● **What is needed**:
Please say how many lines in the material include the string "them", and nothing else.
[Start of section]
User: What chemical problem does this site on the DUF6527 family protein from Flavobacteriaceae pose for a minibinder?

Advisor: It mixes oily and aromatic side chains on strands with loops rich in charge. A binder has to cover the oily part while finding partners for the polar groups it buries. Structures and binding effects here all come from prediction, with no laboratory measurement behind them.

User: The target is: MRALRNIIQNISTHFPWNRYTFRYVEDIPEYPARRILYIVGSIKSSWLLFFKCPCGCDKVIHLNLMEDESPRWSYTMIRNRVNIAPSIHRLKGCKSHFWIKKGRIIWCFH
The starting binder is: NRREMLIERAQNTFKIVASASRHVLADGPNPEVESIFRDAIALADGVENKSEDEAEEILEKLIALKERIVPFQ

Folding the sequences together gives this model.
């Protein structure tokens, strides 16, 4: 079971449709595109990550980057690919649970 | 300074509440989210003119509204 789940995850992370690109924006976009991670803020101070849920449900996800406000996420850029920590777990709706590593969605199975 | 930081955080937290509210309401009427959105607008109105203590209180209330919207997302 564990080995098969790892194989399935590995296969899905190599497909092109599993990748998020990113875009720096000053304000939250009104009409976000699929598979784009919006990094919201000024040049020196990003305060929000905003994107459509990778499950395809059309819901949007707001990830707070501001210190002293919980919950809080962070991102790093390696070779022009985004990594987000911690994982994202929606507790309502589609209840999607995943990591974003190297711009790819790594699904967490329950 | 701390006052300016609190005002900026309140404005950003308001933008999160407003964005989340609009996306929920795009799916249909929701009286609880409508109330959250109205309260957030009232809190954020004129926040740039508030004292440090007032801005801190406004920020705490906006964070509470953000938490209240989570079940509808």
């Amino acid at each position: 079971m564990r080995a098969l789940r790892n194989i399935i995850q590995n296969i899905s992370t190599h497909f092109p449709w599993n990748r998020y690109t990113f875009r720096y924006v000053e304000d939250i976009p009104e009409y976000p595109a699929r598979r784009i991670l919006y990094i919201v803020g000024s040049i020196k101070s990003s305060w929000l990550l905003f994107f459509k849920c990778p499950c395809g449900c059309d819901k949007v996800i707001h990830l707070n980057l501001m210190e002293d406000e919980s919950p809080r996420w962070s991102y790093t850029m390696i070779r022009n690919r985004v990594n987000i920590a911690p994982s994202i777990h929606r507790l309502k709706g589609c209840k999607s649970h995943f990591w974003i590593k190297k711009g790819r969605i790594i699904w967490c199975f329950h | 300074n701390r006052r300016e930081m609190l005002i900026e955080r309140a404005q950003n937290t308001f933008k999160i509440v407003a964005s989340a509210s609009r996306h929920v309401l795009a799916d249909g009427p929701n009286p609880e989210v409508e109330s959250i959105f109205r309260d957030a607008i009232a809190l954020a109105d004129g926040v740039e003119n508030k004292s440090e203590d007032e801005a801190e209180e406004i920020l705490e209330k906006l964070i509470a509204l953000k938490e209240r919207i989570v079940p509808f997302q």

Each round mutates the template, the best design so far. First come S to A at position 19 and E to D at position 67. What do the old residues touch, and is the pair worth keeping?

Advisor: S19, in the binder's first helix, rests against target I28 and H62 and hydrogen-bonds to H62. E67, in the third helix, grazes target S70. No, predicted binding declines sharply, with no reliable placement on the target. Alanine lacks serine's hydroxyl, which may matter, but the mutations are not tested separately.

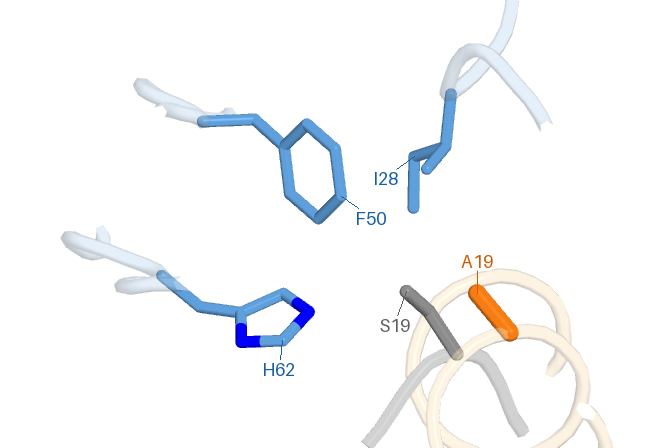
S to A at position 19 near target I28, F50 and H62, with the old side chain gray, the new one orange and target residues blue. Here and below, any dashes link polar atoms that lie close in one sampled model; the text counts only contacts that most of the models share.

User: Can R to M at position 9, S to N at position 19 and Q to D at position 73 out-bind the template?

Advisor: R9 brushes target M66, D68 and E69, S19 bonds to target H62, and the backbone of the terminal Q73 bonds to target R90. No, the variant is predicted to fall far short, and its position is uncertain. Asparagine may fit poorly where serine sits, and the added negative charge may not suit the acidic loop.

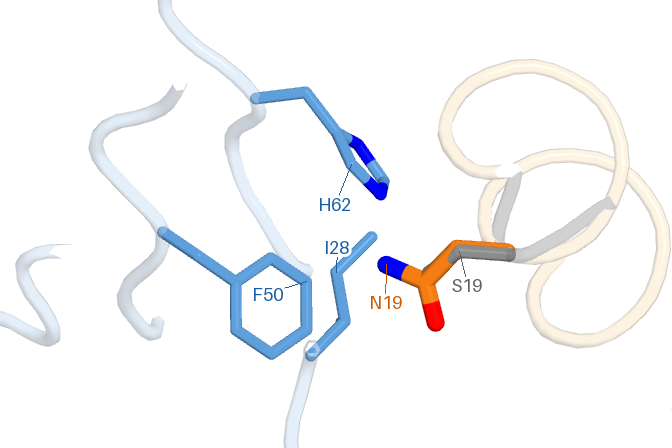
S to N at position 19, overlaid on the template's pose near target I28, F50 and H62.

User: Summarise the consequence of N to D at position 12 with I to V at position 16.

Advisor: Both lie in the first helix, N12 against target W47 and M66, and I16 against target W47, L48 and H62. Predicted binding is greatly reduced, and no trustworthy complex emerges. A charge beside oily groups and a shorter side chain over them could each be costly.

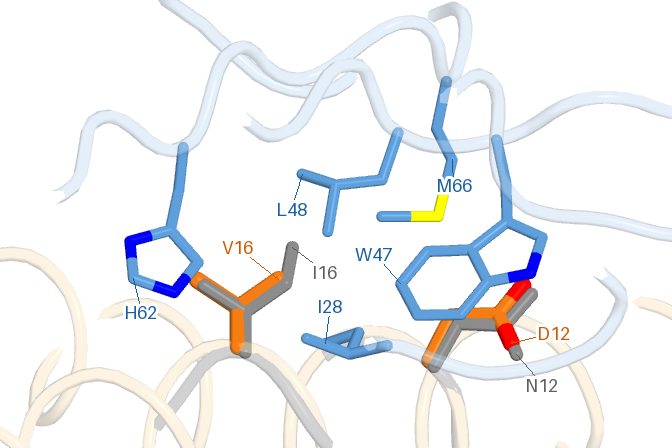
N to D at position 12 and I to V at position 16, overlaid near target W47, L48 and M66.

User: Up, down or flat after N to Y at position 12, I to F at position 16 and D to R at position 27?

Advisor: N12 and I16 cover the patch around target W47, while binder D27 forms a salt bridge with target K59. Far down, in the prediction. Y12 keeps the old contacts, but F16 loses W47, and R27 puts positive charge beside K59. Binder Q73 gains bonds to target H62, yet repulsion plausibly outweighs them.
[End of section]
● **Finished exercise**:
3